Objective: To study brain involvement in NMOSDs among Hong Kong Chinese patients.
Design: Retrospective study of patients with NMOSDs.
Setting: Tertiary medical center in Hong Kong. Patients Thirty-four Hong Kong Chinese patients with NMOSDs of 2 years or longer were recruited.
Interventions: Brain and spinal cord magnetic resonance imaging was performed during NMOSD attacks and was repeated yearly for the first 3 years.
Main outcome measures: We evaluated clinical features of NMOSDs associated with brain involvement and brain lesions on magnetic resonance imaging.

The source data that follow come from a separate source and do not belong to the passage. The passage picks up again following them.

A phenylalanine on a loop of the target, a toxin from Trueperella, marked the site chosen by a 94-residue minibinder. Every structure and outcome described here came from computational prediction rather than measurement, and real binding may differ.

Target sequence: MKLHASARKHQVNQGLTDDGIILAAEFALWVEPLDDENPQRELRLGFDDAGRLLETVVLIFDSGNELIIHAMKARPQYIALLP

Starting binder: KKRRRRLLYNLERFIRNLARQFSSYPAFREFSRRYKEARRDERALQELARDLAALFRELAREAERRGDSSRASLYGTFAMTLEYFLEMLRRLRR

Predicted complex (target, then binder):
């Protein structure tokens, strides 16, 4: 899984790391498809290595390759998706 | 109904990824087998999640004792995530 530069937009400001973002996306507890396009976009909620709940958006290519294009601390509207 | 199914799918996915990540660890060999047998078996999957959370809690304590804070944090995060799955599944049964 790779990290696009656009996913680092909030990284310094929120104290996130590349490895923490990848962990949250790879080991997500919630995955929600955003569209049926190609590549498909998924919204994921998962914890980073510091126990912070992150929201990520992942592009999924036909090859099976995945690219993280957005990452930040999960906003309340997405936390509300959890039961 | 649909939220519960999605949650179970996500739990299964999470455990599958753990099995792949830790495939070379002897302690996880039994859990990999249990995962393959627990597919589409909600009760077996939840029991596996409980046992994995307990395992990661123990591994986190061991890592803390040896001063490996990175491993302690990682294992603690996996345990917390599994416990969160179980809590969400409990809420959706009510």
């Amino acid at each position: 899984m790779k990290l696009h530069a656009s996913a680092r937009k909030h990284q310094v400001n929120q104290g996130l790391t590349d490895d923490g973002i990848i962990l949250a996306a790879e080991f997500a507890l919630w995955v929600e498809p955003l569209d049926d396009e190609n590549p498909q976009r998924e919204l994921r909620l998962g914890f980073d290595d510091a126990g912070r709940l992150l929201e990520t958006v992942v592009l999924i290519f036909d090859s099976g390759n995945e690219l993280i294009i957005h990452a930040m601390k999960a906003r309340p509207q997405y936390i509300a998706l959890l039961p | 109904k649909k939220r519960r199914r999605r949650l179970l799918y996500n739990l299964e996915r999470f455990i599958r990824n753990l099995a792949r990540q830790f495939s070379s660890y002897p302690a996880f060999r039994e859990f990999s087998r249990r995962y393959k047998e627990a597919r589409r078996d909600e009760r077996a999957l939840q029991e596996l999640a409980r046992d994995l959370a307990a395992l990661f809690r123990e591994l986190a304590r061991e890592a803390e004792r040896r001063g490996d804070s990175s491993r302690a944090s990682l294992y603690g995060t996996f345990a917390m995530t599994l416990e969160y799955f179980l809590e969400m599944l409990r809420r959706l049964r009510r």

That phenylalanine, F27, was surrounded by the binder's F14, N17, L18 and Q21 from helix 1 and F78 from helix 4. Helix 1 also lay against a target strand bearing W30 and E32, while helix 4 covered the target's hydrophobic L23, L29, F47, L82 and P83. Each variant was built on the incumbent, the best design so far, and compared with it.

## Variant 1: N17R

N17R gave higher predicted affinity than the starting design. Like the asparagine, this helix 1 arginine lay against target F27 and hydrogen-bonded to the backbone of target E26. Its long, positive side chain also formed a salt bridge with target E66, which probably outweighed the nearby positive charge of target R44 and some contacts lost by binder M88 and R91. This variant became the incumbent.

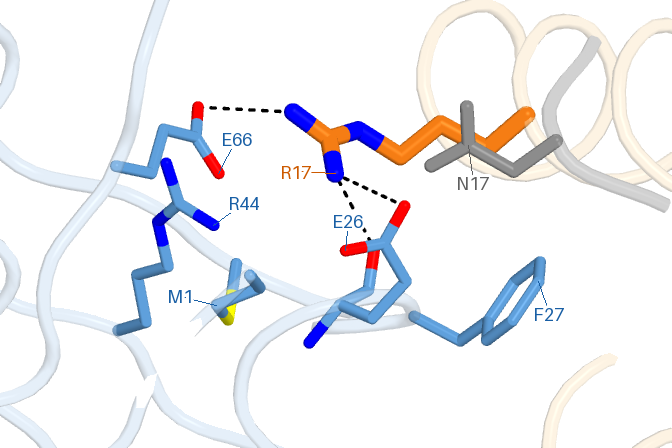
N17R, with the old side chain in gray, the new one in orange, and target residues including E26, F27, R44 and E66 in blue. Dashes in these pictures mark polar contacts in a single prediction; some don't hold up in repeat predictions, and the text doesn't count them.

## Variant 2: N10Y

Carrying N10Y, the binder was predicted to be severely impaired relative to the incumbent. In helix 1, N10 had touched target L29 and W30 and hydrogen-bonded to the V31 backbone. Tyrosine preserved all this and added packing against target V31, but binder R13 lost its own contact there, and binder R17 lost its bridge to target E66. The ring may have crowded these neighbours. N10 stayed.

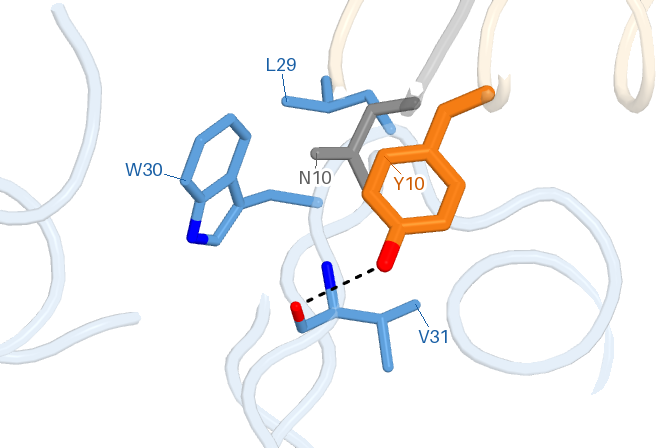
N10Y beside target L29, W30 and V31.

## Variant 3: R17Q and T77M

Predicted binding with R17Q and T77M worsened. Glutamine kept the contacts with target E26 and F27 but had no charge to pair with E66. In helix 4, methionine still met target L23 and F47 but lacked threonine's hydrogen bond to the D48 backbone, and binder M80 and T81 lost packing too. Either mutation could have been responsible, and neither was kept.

Results: Among 34 patients with NMOSDs of 2 years or longer, 20 (59%) had brain involvement. The mean age at onset among these 20 patients was 45.6 years (age range, 19-67 years); 18 were women. Eleven patients (32% of all the patients with NMOSDs) had clinical manifestation of brain involvement, 19 patients (56%) had brain abnormalities on magnetic resonance imaging consistent with inflammatory demyelination, and 2 patients (6%) fulfilled criteria for multiple sclerosis. Clinical manifestation of brain involvement included the following: trigeminal neuralgia; vomiting, vertigo, ataxia, dysphagia, and tetraparesis from lesions around the third and fourth ventricles and aqueduct; homonymous hemianopia, aphasia, hemiparesis, and cognitive impairment from extensive hemispheric white matter lesions; and ataxia, diplopia, hiccups, facial sensory loss, internuclear ophthalmoplegia, hemisensory loss, and hemiparesis from other lesions in the midbrain, pons, cerebellar peduncles, and medulla. Eight patients (24%) developed brainstem encephalitis clinically, and brainstem encephalitis was the initial clinical manifestation in 6 patients (18%). Brain abnormalities on magnetic resonance imaging were detected in brainstem in 15 patients (44%), hemispheric periventricular white matter in 7 patients (21%), deep white matter in 7 patients (21%), corpus callosum in 4 patients (12%), subcortical white matter in 3 patients (9%), thalamus in 2 patients (6%), hypothalamus in 1 patient (3%), basal ganglia in 1 patient (3%), internal capsule in 1 patient (3%), periaqueductal gray matter in 1 patient (3%), and around the third and fourth ventricles in 1 patient (3%); large confluent lesions were detected in 2 patients (6%).
Conclusion: Brain involvement manifesting clinically as brainstem encephalitis is common among Hong Kong Chinese patients with NMOSDs.